**What the task asks:**
Extract all lines from the data beneath that include the word "carboxylase".

**Excerpted records:**

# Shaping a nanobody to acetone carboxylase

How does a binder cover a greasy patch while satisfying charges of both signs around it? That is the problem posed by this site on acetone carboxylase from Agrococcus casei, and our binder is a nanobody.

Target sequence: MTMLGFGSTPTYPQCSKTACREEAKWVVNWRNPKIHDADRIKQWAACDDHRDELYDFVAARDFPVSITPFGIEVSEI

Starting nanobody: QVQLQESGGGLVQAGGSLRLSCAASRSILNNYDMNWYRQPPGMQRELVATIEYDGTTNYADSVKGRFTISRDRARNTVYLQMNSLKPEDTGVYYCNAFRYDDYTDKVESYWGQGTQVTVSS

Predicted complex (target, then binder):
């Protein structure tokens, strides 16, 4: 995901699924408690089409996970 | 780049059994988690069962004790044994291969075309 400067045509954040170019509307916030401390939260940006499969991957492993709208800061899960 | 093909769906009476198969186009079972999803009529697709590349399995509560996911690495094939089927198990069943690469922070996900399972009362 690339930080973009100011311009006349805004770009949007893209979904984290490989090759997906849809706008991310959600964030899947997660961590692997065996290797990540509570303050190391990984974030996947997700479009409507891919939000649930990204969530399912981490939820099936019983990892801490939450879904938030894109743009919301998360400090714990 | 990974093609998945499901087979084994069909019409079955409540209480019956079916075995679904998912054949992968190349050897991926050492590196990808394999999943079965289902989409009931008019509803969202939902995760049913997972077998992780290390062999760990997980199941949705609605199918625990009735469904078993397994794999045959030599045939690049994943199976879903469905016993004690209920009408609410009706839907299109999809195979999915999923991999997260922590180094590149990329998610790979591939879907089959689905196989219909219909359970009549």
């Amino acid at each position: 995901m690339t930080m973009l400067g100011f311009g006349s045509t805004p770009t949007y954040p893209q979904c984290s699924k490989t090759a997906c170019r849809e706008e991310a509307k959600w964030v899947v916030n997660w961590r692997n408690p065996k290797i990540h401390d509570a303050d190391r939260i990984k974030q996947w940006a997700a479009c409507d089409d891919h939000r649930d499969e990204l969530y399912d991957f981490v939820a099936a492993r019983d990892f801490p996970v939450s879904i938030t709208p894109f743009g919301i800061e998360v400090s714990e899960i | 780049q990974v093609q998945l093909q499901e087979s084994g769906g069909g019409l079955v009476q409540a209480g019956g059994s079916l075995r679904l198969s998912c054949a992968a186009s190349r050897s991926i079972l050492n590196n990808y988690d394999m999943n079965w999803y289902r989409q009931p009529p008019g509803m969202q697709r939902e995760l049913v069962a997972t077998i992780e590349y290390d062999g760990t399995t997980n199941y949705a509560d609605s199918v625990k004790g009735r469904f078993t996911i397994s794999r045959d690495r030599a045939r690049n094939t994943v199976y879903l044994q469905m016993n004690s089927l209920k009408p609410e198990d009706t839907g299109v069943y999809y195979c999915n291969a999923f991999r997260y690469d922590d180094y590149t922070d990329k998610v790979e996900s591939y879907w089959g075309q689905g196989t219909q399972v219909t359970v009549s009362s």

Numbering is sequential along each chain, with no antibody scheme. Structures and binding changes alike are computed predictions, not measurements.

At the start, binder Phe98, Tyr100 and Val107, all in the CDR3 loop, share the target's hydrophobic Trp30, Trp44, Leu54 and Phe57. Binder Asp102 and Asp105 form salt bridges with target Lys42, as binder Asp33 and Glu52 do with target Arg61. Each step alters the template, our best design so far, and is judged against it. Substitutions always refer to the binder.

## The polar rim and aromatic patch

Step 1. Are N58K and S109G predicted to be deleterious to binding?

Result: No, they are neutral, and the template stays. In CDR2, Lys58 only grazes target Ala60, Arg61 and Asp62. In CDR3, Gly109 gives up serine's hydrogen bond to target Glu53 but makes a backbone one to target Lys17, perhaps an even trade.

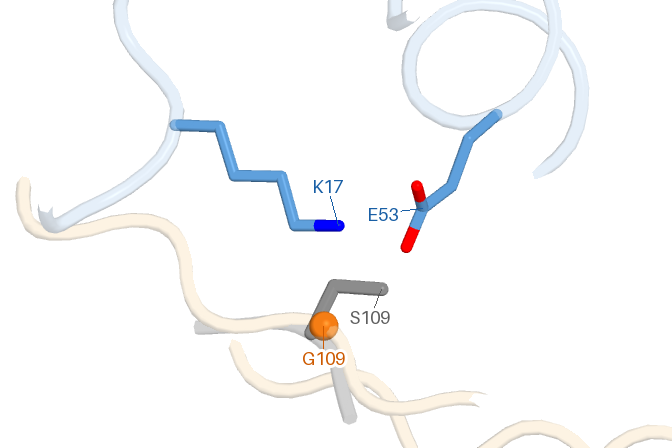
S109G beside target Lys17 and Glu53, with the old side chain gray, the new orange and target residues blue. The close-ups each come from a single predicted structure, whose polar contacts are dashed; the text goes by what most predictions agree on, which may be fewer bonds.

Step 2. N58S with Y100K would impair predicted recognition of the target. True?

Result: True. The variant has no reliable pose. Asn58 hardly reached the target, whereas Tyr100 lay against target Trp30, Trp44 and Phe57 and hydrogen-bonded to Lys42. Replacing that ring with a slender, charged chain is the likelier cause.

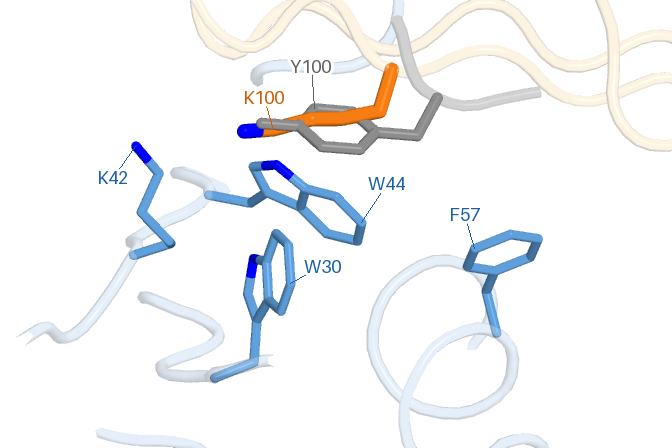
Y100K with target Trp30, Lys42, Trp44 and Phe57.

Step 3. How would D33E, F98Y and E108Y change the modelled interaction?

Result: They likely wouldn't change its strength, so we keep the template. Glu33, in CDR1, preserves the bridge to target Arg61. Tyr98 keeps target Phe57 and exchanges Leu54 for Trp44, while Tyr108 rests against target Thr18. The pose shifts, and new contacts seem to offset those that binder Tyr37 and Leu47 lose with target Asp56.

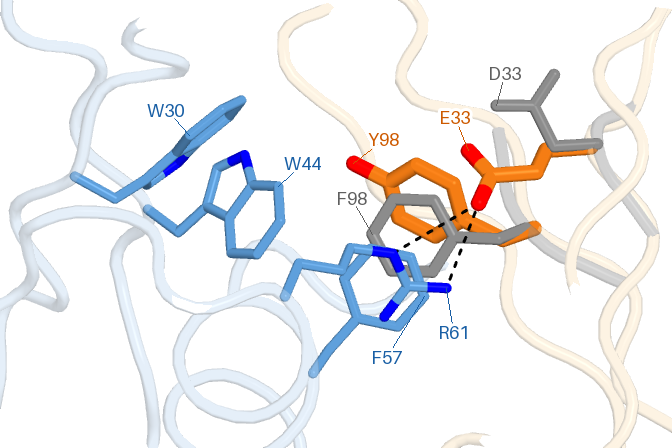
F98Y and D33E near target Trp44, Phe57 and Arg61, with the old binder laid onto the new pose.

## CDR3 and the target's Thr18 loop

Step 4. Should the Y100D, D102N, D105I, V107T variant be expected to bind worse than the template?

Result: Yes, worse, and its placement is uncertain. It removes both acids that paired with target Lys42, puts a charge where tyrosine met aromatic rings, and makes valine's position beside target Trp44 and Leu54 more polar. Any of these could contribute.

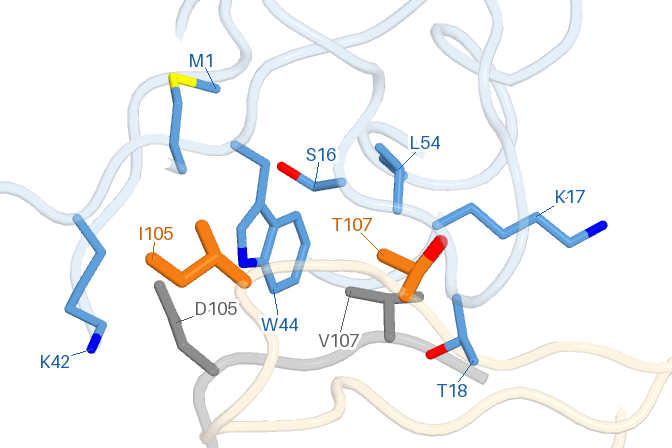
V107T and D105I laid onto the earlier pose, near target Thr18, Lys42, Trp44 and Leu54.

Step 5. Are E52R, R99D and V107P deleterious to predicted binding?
* * *
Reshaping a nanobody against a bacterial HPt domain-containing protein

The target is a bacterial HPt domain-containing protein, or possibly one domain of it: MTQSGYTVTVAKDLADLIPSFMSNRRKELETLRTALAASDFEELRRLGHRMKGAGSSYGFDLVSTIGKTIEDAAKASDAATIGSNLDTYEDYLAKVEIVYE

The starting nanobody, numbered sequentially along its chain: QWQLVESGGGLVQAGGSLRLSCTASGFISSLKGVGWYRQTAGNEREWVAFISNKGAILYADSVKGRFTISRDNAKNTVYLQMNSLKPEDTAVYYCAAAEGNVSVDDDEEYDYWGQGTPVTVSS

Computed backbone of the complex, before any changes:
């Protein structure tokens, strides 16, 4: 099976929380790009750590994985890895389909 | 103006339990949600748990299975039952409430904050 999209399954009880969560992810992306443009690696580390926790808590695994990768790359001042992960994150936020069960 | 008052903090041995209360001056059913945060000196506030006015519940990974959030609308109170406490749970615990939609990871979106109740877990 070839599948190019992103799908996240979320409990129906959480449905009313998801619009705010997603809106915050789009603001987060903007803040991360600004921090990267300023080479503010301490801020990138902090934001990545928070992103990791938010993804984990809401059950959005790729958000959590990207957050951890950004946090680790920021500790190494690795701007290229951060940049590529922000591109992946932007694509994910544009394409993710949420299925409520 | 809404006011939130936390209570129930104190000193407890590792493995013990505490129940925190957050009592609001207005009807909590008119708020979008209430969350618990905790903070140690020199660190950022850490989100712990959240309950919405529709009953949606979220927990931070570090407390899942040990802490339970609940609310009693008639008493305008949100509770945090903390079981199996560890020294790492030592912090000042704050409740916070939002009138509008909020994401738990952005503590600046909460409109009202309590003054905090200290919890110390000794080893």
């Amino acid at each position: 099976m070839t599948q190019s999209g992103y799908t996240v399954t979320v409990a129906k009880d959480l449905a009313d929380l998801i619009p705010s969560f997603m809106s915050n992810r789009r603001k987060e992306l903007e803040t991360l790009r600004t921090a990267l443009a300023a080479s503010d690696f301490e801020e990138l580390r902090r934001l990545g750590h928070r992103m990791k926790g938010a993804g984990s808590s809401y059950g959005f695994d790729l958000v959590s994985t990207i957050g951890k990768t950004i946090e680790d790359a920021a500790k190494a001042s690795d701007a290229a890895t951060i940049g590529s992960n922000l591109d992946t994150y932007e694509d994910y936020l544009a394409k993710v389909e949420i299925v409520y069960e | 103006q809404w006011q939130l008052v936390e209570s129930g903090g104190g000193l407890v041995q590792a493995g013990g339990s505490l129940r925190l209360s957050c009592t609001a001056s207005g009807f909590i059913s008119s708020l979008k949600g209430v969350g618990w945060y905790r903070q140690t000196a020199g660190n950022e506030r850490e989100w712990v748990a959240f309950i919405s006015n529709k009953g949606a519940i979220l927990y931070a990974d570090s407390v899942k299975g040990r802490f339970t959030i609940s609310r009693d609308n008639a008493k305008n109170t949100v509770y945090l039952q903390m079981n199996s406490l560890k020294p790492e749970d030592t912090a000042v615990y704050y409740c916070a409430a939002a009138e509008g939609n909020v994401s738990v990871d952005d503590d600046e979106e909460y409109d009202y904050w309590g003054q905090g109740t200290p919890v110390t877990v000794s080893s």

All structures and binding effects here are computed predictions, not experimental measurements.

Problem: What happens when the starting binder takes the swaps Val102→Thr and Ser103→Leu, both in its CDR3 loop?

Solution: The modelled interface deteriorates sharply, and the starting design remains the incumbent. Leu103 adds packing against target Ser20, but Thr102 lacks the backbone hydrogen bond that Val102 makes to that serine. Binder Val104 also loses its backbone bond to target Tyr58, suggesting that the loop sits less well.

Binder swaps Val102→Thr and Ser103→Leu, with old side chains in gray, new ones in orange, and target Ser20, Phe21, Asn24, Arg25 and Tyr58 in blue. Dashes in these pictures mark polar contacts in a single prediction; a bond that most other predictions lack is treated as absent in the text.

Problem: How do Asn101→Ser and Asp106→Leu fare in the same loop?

**Result:**
# Shaping a nanobody to acetone carboxylase
How does a binder cover a greasy patch while satisfying charges of both signs around it? That is the problem posed by this site on acetone carboxylase from Agrococcus casei, and our binder is a nanobody.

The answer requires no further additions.